**AIM OF THE EXERCISE:**
Each entry below should be written out exactly as it is, with no pictures.

[Stored items from a collection]
================================

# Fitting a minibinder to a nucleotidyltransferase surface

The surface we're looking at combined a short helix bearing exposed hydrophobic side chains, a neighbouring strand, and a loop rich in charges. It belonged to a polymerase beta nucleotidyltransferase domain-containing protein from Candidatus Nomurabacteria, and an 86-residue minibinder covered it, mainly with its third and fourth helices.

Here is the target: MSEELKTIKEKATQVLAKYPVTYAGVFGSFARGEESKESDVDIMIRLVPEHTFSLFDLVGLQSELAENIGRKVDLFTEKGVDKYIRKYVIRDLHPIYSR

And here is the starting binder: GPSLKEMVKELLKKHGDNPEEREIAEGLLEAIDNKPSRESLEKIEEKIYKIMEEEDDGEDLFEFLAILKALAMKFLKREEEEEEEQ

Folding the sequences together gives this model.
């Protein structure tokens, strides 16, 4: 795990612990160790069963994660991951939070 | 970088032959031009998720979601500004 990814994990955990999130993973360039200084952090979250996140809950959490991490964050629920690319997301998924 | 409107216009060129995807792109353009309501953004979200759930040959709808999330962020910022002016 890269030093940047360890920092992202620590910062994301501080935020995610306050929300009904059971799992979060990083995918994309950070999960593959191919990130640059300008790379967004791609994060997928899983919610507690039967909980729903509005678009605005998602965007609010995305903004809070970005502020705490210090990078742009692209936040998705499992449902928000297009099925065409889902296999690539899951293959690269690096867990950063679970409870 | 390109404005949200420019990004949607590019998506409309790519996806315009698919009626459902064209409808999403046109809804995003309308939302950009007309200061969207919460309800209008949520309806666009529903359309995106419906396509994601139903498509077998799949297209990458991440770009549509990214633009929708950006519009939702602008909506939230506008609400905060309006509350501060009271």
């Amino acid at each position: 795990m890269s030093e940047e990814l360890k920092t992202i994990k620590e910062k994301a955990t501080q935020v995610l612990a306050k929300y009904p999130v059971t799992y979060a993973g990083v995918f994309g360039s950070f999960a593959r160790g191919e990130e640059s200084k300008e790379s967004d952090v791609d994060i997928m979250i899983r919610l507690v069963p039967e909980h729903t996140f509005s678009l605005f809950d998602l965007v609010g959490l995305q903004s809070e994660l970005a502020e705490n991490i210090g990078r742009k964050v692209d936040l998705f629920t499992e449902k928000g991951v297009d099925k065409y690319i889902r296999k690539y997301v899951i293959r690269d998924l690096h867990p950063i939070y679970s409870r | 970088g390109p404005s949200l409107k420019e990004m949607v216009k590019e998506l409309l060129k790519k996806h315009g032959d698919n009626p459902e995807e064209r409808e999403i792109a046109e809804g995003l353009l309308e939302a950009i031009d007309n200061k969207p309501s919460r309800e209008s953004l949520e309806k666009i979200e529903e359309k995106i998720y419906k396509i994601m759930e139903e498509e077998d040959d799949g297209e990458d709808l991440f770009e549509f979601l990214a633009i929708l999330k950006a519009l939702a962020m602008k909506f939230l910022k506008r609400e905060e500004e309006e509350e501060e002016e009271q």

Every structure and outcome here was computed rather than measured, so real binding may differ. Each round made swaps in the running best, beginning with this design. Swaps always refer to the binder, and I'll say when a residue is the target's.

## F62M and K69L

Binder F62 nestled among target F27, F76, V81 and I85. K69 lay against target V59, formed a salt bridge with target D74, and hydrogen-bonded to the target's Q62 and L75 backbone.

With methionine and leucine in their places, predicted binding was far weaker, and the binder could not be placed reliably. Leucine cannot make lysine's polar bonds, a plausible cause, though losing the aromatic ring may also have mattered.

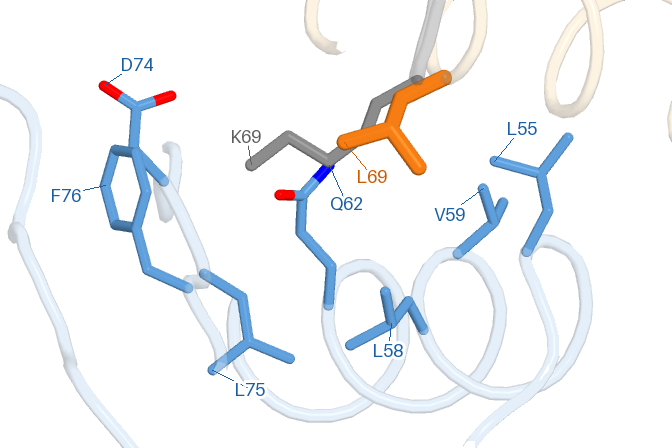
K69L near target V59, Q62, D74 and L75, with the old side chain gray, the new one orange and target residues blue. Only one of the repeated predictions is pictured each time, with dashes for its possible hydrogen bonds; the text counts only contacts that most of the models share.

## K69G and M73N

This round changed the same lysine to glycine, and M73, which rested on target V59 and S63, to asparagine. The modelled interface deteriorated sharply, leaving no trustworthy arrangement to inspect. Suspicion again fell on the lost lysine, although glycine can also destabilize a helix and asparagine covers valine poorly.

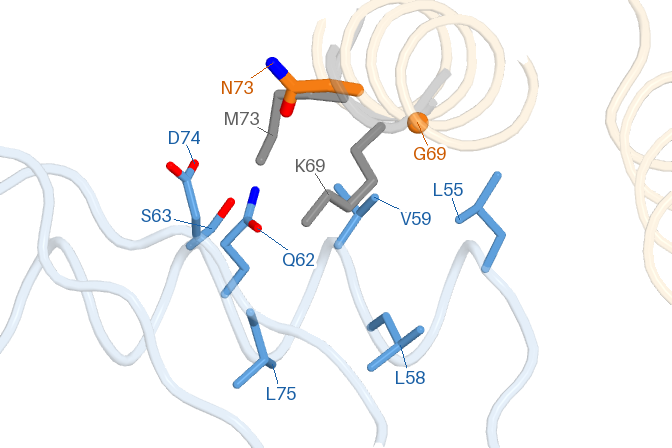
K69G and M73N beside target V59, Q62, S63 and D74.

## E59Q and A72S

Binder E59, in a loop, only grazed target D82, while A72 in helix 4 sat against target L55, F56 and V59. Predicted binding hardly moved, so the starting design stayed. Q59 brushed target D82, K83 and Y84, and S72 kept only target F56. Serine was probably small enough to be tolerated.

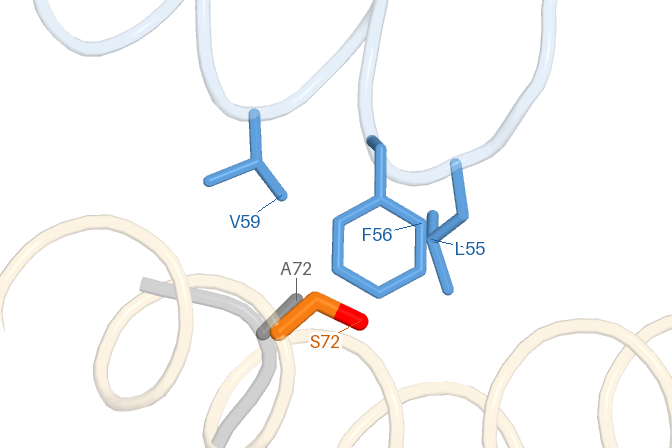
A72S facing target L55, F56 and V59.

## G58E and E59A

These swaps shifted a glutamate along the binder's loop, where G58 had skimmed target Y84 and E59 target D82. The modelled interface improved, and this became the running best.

================================

**PROBLEM SOLUTION:**
# Fitting a minibinder to a nucleotidyltransferase surface

The surface we're looking at combined a short helix bearing exposed hydrophobic side chains, a neighbouring strand, and a loop rich in charges. It belonged to a polymerase beta nucleotidyltransferase domain-containing protein from Candidatus Nomurabacteria, and an 86-residue minibinder covered it, mainly with its third and fourth helices.

Here is the target: MSEELKTIKEKATQVLAKYPVTYAGVFGSFARGEESKESDVDIMIRLVPEHTFSLFDLVGLQSELAENIGRKVDLFTEKGVDKYIRKYVIRDLHPIYSR

And here is the starting binder: GPSLKEMVKELLKKHGDNPEEREIAEGLLEAIDNKPSRESLEKIEEKIYKIMEEEDDGEDLFEFLAILKALAMKFLKREEEEEEEQ

Folding the sequences together gives this model.
């Protein structure tokens, strides 16, 4: 795990612990160790069963994660991951939070 | 970088032959031009998720979601500004 990814994990955990999130993973360039200084952090979250996140809950959490991490964050629920690319997301998924 | 409107216009060129995807792109353009309501953004979200759930040959709808999330962020910022002016 890269030093940047360890920092992202620590910062994301501080935020995610306050929300009904059971799992979060990083995918994309950070999960593959191919990130640059300008790379967004791609994060997928899983919610507690039967909980729903509005678009605005998602965007609010995305903004809070970005502020705490210090990078742009692209936040998705499992449902928000297009099925065409889902296999690539899951293959690269690096867990950063679970409870 | 390109404005949200420019990004949607590019998506409309790519996806315009698919009626459902064209409808999403046109809804995003309308939302950009007309200061969207919460309800209008949520309806666009529903359309995106419906396509994601139903498509077998799949297209990458991440770009549509990214633009929708950006519009939702602008909506939230506008609400905060309006509350501060009271």
């Amino acid at each position: 795990m890269s030093e940047e990814l360890k920092t992202i994990k620590e910062k994301a955990t501080q935020v995610l612990a306050k929300y009904p999130v059971t799992y979060a993973g990083v995918f994309g360039s950070f999960a593959r160790g191919e990130e640059s200084k300008e790379s967004d952090v791609d994060i997928m979250i899983r919610l507690v069963p039967e909980h729903t996140f509005s678009l605005f809950d998602l965007v609010g959490l995305q903004s809070e994660l970005a502020e705490n991490i210090g990078r742009k964050v692209d936040l998705f629920t499992e449902k928000g991951v297009d099925k065409y690319i889902r296999k690539y997301v899951i293959r690269d998924l690096h867990p950063i939070y679970s409870r | 970088g390109p404005s949200l409107k420019e990004m949607v216009k590019e998506l409309l060129k790519k996806h315009g032959d698919n009626p459902e995807e064209r409808e999403i792109a046109e809804g995003l353009l309308e939302a950009i031009d007309n200061k969207p309501s919460r309800e209008s953004l949520e309806k666009i979200e529903e359309k995106i998720y419906k396509i994601m759930e139903e498509e077998d040959d799949g297209e990458d709808l991440f770009e549509f979601l990214a633009i929708l999330k950006a519009l939702a962020m602008k909506f939230l910022k506008r609400e905060e500004e309006e509350e501060e002016e009271q």

Every structure and outcome here was computed rather than measured, so real binding may differ. Each round made swaps in the running best, beginning with this design. Swaps always refer to the binder, and I'll say when a residue is the target's.

## F62M and K69L

Binder F62 nestled among target F27, F76, V81 and I85. K69 lay against target V59, formed a salt bridge with target D74, and hydrogen-bonded to the target's Q62 and L75 backbone.

With methionine and leucine in their places, predicted binding was far weaker, and the binder could not be placed reliably. Leucine cannot make lysine's polar bonds, a plausible cause, though losing the aromatic ring may also have mattered.

K69L near target V59, Q62, D74 and L75, with the old side chain gray, the new one orange and target residues blue. Only one of the repeated predictions is pictured each time, with dashes for its possible hydrogen bonds; the text counts only contacts that most of the models share.

## K69G and M73N

This round changed the same lysine to glycine, and M73, which rested on target V59 and S63, to asparagine. The modelled interface deteriorated sharply, leaving no trustworthy arrangement to inspect. Suspicion again fell on the lost lysine, although glycine can also destabilize a helix and asparagine covers valine poorly.

K69G and M73N beside target V59, Q62, S63 and D74.

## E59Q and A72S

Binder E59, in a loop, only grazed target D82, while A72 in helix 4 sat against target L55, F56 and V59. Predicted binding hardly moved, so the starting design stayed. Q59 brushed target D82, K83 and Y84, and S72 kept only target F56. Serine was probably small enough to be tolerated.

A72S facing target L55, F56 and V59.

## G58E and E59A

These swaps shifted a glutamate along the binder's loop, where G58 had skimmed target Y84 and E59 target D82. The modelled interface improved, and this became the running best.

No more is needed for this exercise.